[Start of Attachment]

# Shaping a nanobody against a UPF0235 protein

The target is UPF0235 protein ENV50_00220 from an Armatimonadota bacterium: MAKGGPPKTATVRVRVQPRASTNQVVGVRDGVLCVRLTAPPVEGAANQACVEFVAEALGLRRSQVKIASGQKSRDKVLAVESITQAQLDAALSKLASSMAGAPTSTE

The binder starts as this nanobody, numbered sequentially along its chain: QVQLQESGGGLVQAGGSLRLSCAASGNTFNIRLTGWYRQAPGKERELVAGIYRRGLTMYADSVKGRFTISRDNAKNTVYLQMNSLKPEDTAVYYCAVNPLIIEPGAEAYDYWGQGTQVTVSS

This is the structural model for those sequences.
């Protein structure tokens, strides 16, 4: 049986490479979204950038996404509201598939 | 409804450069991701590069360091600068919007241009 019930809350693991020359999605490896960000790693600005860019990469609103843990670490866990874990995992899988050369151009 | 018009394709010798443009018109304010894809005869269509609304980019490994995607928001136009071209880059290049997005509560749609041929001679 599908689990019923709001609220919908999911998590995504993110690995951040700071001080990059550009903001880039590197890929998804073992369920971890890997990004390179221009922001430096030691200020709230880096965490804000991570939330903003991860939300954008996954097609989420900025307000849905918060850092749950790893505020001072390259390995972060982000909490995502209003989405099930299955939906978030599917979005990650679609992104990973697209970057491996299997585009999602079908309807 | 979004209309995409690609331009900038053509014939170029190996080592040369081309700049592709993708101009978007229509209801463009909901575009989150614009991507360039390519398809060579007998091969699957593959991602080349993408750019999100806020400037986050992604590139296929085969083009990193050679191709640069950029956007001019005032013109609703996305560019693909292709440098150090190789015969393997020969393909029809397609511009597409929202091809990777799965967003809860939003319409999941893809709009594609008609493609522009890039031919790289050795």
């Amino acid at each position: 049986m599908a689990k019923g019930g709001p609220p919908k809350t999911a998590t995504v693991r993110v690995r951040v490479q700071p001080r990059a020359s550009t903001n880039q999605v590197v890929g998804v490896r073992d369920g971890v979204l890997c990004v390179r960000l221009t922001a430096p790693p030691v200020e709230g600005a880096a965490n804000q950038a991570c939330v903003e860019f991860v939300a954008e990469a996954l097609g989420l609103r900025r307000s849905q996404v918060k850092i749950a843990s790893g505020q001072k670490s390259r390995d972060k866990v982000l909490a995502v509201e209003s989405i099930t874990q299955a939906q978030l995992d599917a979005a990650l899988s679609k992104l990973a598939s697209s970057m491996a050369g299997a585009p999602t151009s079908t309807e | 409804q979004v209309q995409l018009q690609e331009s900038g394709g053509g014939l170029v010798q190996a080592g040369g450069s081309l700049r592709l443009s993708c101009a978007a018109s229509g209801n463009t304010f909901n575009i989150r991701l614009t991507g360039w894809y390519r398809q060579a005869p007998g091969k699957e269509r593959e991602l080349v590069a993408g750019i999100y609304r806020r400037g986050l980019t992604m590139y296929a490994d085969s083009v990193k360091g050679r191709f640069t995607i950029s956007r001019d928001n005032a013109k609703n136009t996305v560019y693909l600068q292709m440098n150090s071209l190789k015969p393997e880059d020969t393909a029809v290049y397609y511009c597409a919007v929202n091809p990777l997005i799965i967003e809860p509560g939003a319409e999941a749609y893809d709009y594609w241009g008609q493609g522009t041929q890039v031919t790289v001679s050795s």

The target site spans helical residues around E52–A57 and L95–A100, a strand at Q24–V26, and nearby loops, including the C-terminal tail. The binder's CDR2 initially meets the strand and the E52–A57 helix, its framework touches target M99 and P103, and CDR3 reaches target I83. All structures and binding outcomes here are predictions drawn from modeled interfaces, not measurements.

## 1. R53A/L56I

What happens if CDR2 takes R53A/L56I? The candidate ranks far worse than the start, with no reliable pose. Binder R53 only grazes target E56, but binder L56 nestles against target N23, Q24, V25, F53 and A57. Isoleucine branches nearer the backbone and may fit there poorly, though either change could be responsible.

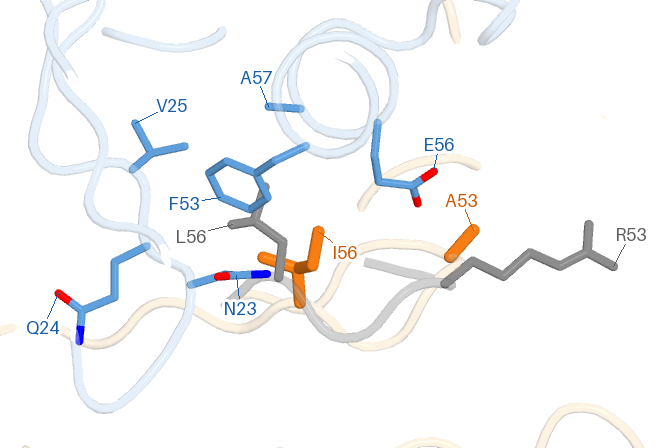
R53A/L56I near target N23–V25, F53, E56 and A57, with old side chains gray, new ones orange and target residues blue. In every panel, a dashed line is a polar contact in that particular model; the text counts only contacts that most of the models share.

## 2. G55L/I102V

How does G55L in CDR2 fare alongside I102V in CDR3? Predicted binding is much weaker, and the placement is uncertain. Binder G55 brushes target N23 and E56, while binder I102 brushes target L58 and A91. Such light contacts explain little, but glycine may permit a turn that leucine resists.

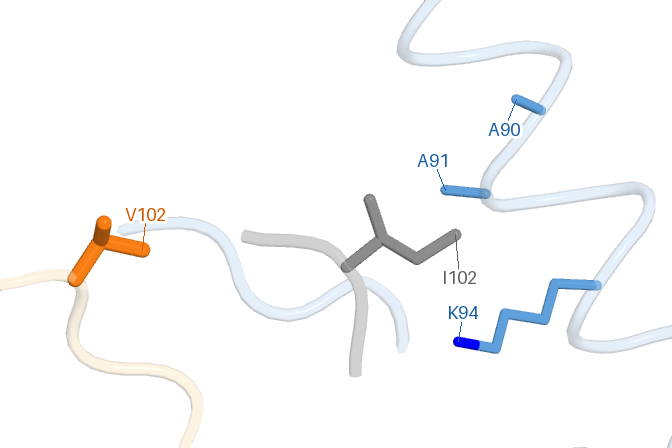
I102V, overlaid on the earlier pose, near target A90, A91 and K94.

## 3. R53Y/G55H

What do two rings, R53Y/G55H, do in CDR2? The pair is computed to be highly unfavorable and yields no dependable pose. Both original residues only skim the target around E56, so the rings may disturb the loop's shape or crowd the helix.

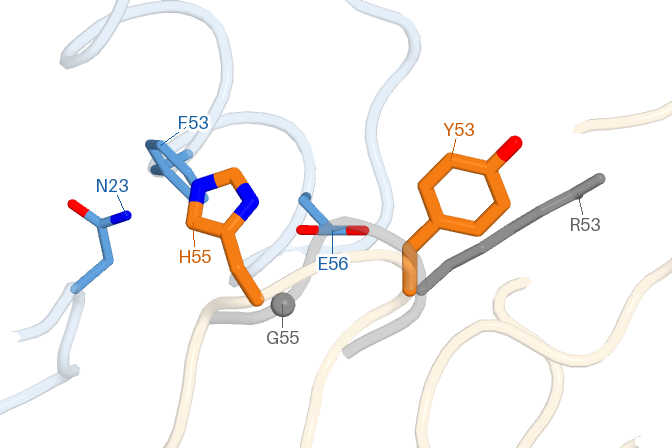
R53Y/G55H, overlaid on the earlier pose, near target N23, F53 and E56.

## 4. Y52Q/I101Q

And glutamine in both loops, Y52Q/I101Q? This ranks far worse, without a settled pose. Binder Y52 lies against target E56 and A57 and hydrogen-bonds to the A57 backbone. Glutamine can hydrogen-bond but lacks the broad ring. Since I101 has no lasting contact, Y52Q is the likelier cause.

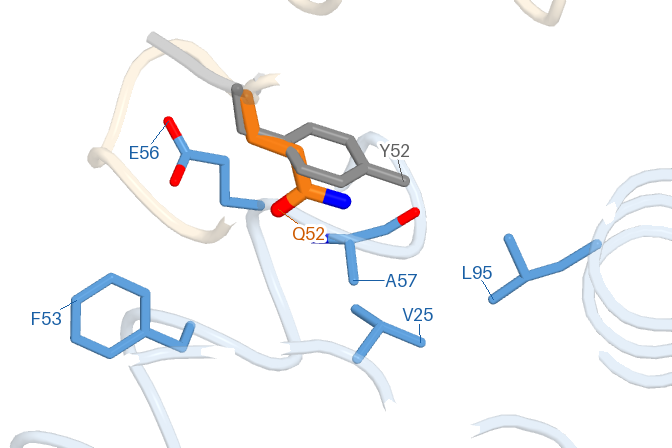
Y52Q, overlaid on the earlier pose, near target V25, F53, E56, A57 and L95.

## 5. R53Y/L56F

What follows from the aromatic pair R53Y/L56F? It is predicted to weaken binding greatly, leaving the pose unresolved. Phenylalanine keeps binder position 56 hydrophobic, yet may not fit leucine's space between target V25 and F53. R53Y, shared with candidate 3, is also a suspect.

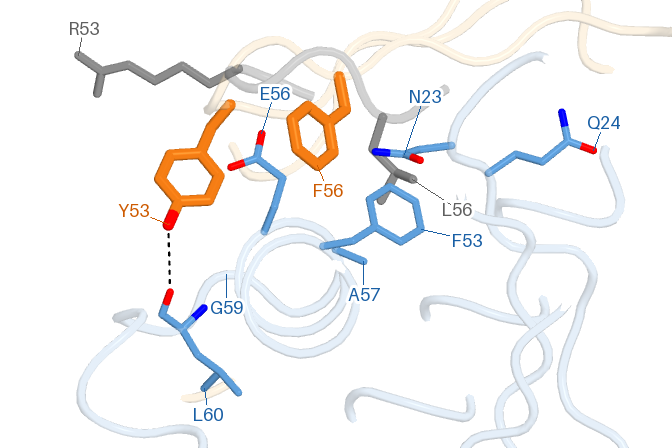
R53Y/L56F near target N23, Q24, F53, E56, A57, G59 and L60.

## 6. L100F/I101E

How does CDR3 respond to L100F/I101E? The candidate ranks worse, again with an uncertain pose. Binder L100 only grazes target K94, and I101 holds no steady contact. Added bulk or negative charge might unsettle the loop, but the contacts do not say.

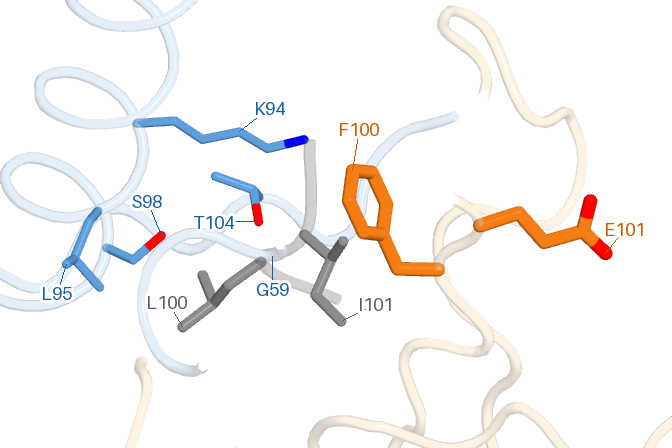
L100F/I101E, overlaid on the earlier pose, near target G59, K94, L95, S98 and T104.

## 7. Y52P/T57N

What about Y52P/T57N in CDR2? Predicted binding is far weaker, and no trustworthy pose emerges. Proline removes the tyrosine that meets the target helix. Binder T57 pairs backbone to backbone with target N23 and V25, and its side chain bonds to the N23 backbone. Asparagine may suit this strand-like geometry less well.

[End of Attachment]

What you need to do:
Would you transcribe the whole listing above exactly? The pictures should not be included.

Finished task:
# Shaping a nanobody against a UPF0235 protein

The target is UPF0235 protein ENV50_00220 from an Armatimonadota bacterium: MAKGGPPKTATVRVRVQPRASTNQVVGVRDGVLCVRLTAPPVEGAANQACVEFVAEALGLRRSQVKIASGQKSRDKVLAVESITQAQLDAALSKLASSMAGAPTSTE

The binder starts as this nanobody, numbered sequentially along its chain: QVQLQESGGGLVQAGGSLRLSCAASGNTFNIRLTGWYRQAPGKERELVAGIYRRGLTMYADSVKGRFTISRDNAKNTVYLQMNSLKPEDTAVYYCAVNPLIIEPGAEAYDYWGQGTQVTVSS

This is the structural model for those sequences.
């Protein structure tokens, strides 16, 4: 049986490479979204950038996404509201598939 | 409804450069991701590069360091600068919007241009 019930809350693991020359999605490896960000790693600005860019990469609103843990670490866990874990995992899988050369151009 | 018009394709010798443009018109304010894809005869269509609304980019490994995607928001136009071209880059290049997005509560749609041929001679 599908689990019923709001609220919908999911998590995504993110690995951040700071001080990059550009903001880039590197890929998804073992369920971890890997990004390179221009922001430096030691200020709230880096965490804000991570939330903003991860939300954008996954097609989420900025307000849905918060850092749950790893505020001072390259390995972060982000909490995502209003989405099930299955939906978030599917979005990650679609992104990973697209970057491996299997585009999602079908309807 | 979004209309995409690609331009900038053509014939170029190996080592040369081309700049592709993708101009978007229509209801463009909901575009989150614009991507360039390519398809060579007998091969699957593959991602080349993408750019999100806020400037986050992604590139296929085969083009990193050679191709640069950029956007001019005032013109609703996305560019693909292709440098150090190789015969393997020969393909029809397609511009597409929202091809990777799965967003809860939003319409999941893809709009594609008609493609522009890039031919790289050795």
């Amino acid at each position: 049986m599908a689990k019923g019930g709001p609220p919908k809350t999911a998590t995504v693991r993110v690995r951040v490479q700071p001080r990059a020359s550009t903001n880039q999605v590197v890929g998804v490896r073992d369920g971890v979204l890997c990004v390179r960000l221009t922001a430096p790693p030691v200020e709230g600005a880096a965490n804000q950038a991570c939330v903003e860019f991860v939300a954008e990469a996954l097609g989420l609103r900025r307000s849905q996404v918060k850092i749950a843990s790893g505020q001072k670490s390259r390995d972060k866990v982000l909490a995502v509201e209003s989405i099930t874990q299955a939906q978030l995992d599917a979005a990650l899988s679609k992104l990973a598939s697209s970057m491996a050369g299997a585009p999602t151009s079908t309807e | 409804q979004v209309q995409l018009q690609e331009s900038g394709g053509g014939l170029v010798q190996a080592g040369g450069s081309l700049r592709l443009s993708c101009a978007a018109s229509g209801n463009t304010f909901n575009i989150r991701l614009t991507g360039w894809y390519r398809q060579a005869p007998g091969k699957e269509r593959e991602l080349v590069a993408g750019i999100y609304r806020r400037g986050l980019t992604m590139y296929a490994d085969s083009v990193k360091g050679r191709f640069t995607i950029s956007r001019d928001n005032a013109k609703n136009t996305v560019y693909l600068q292709m440098n150090s071209l190789k015969p393997e880059d020969t393909a029809v290049y397609y511009c597409a919007v929202n091809p990777l997005i799965i967003e809860p509560g939003a319409e999941a749609y893809d709009y594609w241009g008609q493609g522009t041929q890039v031919t790289v001679s050795s």

The target site spans helical residues around E52–A57 and L95–A100, a strand at Q24–V26, and nearby loops, including the C-terminal tail. The binder's CDR2 initially meets the strand and the E52–A57 helix, its framework touches target M99 and P103, and CDR3 reaches target I83. All structures and binding outcomes here are predictions drawn from modeled interfaces, not measurements.

## 1. R53A/L56I

What happens if CDR2 takes R53A/L56I? The candidate ranks far worse than the start, with no reliable pose. Binder R53 only grazes target E56, but binder L56 nestles against target N23, Q24, V25, F53 and A57. Isoleucine branches nearer the backbone and may fit there poorly, though either change could be responsible.

R53A/L56I near target N23–V25, F53, E56 and A57, with old side chains gray, new ones orange and target residues blue. In every panel, a dashed line is a polar contact in that particular model; the text counts only contacts that most of the models share.

## 2. G55L/I102V

How does G55L in CDR2 fare alongside I102V in CDR3? Predicted binding is much weaker, and the placement is uncertain. Binder G55 brushes target N23 and E56, while binder I102 brushes target L58 and A91. Such light contacts explain little, but glycine may permit a turn that leucine resists.

I102V, overlaid on the earlier pose, near target A90, A91 and K94.

## 3. R53Y/G55H

What do two rings, R53Y/G55H, do in CDR2? The pair is computed to be highly unfavorable and yields no dependable pose. Both original residues only skim the target around E56, so the rings may disturb the loop's shape or crowd the helix.

R53Y/G55H, overlaid on the earlier pose, near target N23, F53 and E56.

## 4. Y52Q/I101Q

And glutamine in both loops, Y52Q/I101Q? This ranks far worse, without a settled pose. Binder Y52 lies against target E56 and A57 and hydrogen-bonds to the A57 backbone. Glutamine can hydrogen-bond but lacks the broad ring. Since I101 has no lasting contact, Y52Q is the likelier cause.

Y52Q, overlaid on the earlier pose, near target V25, F53, E56, A57 and L95.

## 5. R53Y/L56F

What follows from the aromatic pair R53Y/L56F? It is predicted to weaken binding greatly, leaving the pose unresolved. Phenylalanine keeps binder position 56 hydrophobic, yet may not fit leucine's space between target V25 and F53. R53Y, shared with candidate 3, is also a suspect.

R53Y/L56F near target N23, Q24, F53, E56, A57, G59 and L60.

## 6. L100F/I101E

How does CDR3 respond to L100F/I101E? The candidate ranks worse, again with an uncertain pose. Binder L100 only grazes target K94, and I101 holds no steady contact. Added bulk or negative charge might unsettle the loop, but the contacts do not say.

L100F/I101E, overlaid on the earlier pose, near target G59, K94, L95, S98 and T104.

## 7. Y52P/T57N

What about Y52P/T57N in CDR2? Predicted binding is far weaker, and no trustworthy pose emerges. Proline removes the tyrosine that meets the target helix. Binder T57 pairs backbone to backbone with target N23 and V25, and its side chain bonds to the N23 backbone. Asparagine may suit this strand-like geometry less well.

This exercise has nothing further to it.